====== Raw data ======
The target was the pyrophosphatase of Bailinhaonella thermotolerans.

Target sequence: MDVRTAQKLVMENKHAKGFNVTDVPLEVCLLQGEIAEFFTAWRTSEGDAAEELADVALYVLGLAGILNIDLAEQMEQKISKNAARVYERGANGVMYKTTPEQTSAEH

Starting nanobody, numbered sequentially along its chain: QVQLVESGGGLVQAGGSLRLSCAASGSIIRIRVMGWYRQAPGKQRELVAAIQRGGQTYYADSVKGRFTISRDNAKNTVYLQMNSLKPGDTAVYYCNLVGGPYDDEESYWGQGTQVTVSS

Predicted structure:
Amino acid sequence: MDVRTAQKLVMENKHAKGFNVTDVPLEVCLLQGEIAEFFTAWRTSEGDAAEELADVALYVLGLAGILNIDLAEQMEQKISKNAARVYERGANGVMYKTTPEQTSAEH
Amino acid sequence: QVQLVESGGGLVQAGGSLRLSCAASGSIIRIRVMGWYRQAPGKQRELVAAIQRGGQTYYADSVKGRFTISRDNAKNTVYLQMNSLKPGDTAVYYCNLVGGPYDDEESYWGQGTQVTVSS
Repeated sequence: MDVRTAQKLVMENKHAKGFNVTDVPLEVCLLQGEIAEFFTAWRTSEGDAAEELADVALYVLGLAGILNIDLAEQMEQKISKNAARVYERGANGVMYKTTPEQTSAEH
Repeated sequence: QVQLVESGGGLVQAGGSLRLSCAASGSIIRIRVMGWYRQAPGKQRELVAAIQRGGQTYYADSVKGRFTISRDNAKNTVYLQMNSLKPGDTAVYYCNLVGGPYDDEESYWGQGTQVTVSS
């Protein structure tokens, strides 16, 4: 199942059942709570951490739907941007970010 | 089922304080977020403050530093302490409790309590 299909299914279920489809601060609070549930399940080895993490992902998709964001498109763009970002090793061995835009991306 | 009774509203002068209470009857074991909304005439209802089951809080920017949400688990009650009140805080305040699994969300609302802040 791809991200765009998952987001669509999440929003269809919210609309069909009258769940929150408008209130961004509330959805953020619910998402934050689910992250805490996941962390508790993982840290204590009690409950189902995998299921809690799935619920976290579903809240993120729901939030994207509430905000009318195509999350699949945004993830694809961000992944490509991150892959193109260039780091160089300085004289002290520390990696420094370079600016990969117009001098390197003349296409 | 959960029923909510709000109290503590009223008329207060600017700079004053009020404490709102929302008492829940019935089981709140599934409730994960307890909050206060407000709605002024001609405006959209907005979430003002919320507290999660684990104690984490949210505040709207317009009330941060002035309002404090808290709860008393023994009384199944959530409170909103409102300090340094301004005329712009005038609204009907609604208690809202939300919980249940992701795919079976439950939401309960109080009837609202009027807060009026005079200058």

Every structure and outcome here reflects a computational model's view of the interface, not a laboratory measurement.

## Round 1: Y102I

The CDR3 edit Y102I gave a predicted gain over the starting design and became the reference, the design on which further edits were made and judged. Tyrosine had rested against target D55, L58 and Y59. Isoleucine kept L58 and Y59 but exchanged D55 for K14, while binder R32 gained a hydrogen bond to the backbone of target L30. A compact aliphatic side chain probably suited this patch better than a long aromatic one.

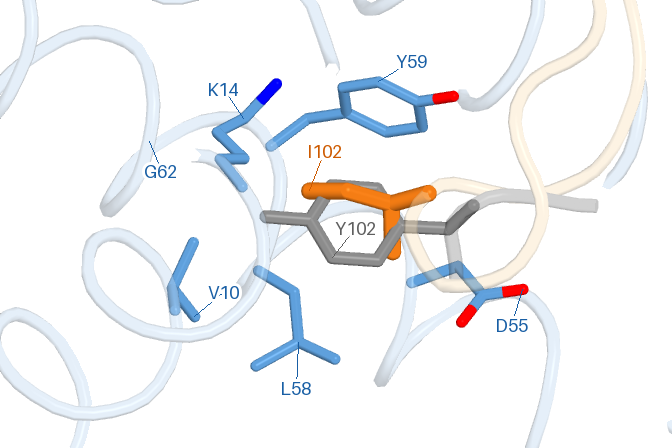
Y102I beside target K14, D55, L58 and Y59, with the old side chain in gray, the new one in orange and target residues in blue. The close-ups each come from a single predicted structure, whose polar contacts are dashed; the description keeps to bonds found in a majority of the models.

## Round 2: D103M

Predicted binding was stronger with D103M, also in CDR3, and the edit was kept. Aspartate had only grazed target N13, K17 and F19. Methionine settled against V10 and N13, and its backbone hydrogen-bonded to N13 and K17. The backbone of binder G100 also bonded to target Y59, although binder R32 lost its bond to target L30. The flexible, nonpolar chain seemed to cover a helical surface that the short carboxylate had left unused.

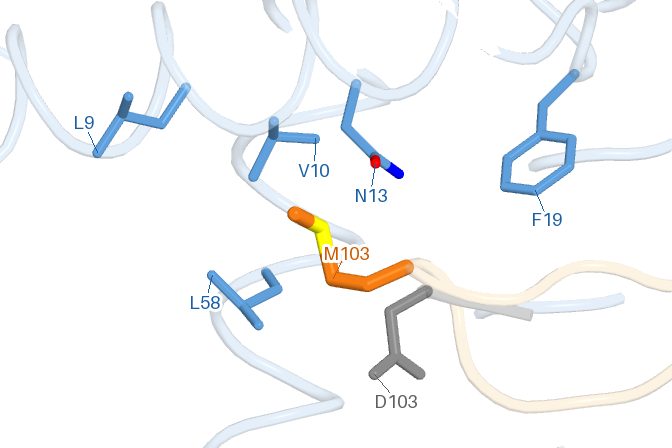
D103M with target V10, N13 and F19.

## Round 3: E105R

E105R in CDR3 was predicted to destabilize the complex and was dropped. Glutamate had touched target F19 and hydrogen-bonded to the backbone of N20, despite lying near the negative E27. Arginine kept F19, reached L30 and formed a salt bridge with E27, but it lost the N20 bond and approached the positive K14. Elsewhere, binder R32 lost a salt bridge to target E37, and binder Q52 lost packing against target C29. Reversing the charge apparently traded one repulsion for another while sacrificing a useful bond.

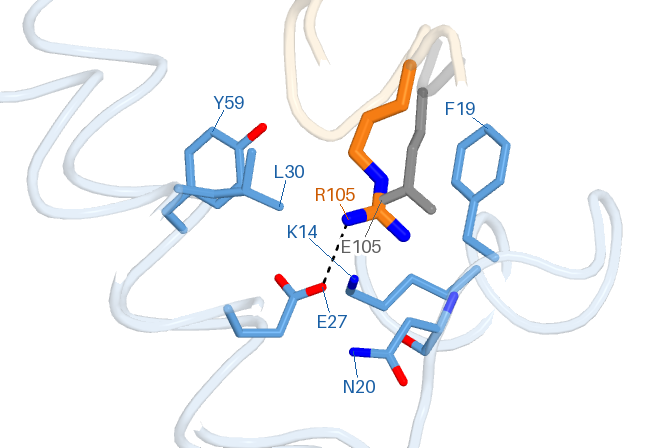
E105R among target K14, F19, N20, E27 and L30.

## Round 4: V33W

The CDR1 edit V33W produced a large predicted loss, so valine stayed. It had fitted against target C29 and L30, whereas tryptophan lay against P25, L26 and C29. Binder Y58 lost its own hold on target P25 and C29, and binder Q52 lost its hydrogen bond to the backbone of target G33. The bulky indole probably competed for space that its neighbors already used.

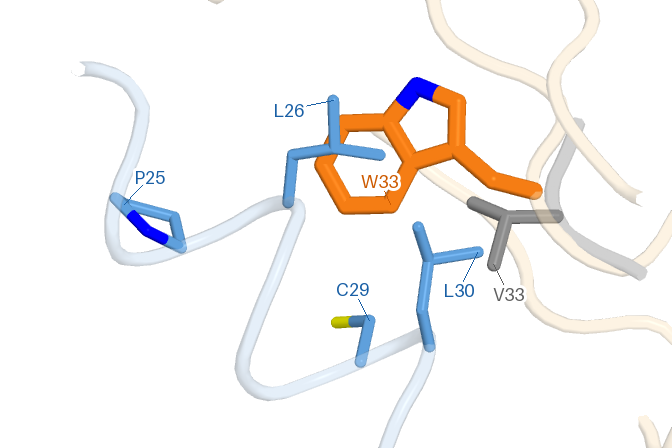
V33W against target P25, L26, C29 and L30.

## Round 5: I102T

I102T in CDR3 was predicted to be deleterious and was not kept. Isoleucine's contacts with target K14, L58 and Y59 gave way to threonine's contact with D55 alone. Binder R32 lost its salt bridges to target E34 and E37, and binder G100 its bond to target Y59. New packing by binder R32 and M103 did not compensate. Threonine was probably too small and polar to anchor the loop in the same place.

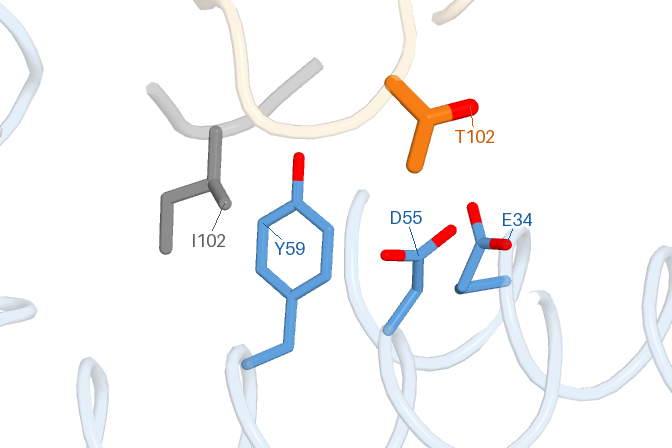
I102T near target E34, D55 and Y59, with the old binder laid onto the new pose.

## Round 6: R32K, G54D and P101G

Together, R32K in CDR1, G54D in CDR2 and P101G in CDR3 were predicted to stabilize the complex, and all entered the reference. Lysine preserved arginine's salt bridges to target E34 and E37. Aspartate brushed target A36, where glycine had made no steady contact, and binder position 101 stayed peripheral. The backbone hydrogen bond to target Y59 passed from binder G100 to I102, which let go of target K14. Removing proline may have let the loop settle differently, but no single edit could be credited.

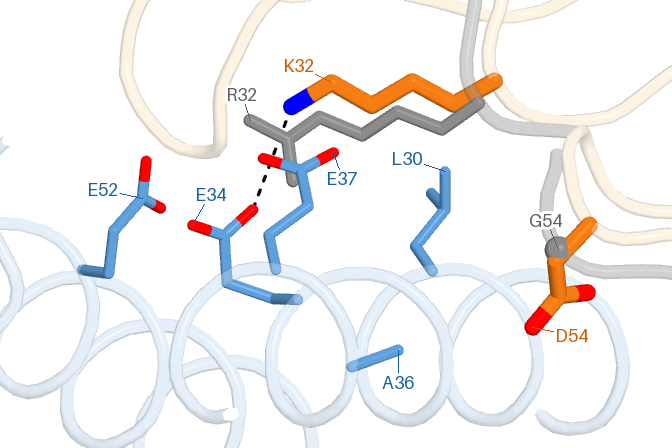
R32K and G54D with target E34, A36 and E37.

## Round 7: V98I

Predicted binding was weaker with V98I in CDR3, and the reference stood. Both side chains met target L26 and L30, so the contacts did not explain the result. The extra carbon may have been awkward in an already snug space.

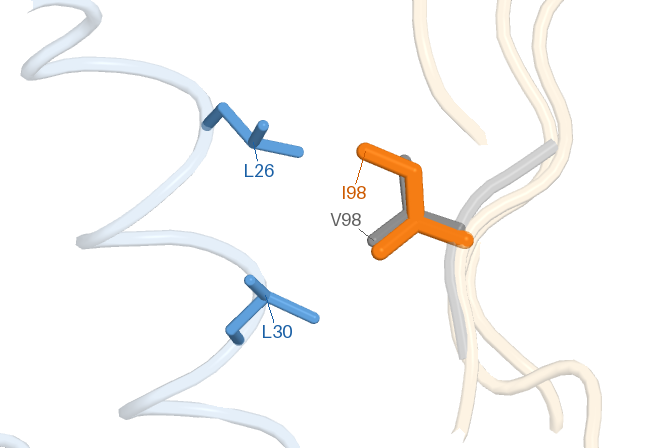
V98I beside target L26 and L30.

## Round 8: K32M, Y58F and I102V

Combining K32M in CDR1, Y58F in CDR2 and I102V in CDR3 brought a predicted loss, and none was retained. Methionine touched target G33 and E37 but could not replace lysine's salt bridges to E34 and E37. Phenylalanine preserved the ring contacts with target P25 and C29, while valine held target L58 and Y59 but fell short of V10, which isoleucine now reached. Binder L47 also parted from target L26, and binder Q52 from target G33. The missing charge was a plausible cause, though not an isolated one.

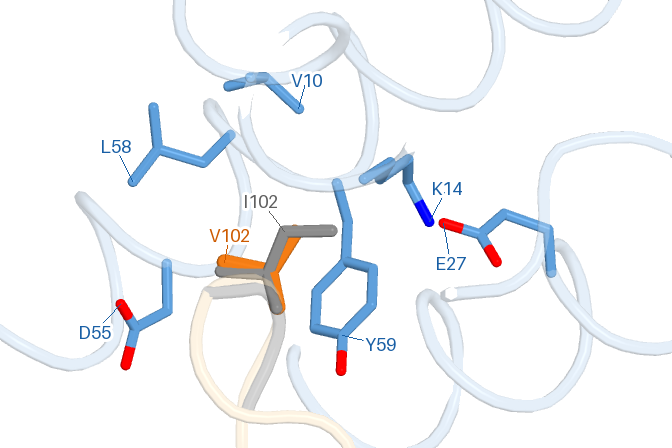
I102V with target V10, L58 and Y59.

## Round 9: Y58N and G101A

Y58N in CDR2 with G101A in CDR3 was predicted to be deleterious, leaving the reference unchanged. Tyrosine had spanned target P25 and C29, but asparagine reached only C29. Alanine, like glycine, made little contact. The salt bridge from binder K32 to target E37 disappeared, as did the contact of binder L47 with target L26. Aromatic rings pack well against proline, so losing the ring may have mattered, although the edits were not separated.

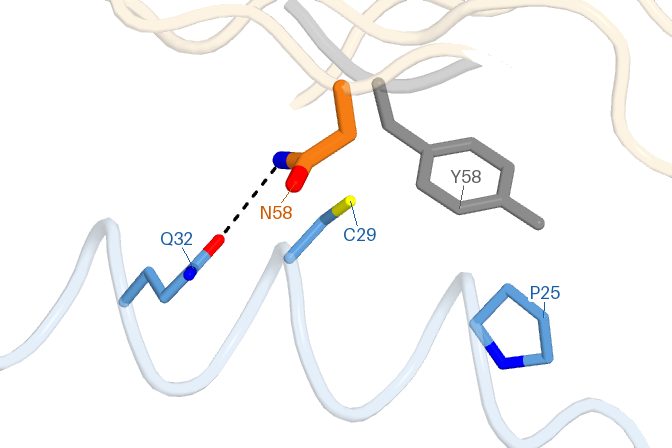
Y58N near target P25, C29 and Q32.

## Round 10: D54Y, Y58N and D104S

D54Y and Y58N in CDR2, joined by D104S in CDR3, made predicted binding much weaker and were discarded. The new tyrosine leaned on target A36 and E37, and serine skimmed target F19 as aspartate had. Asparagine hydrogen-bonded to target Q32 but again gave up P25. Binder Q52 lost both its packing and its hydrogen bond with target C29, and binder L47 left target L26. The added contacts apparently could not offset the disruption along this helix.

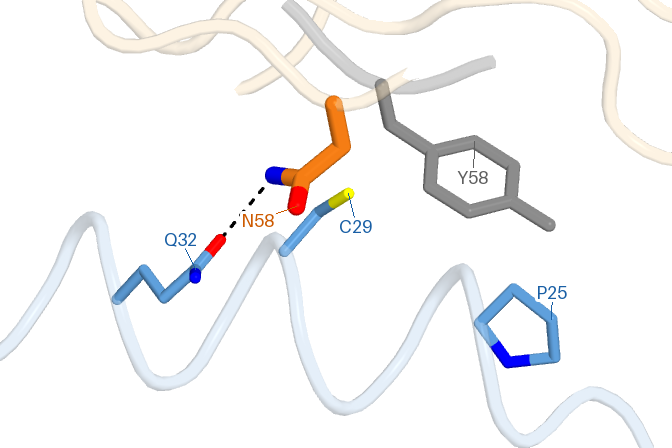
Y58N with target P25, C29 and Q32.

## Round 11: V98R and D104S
======
Task item. Set the pictures aside and transcribe exactly the stretch of lines above, beginning with the one holding "## Round 5: I102T" and ending with the one holding "## Round 6: R32K, G54D and P101G".

Completed task.
## Round 5: I102T

I102T in CDR3 was predicted to be deleterious and was not kept. Isoleucine's contacts with target K14, L58 and Y59 gave way to threonine's contact with D55 alone. Binder R32 lost its salt bridges to target E34 and E37, and binder G100 its bond to target Y59. New packing by binder R32 and M103 did not compensate. Threonine was probably too small and polar to anchor the loop in the same place.

I102T near target E34, D55 and Y59, with the old binder laid onto the new pose.

## Round 6: R32K, G54D and P101G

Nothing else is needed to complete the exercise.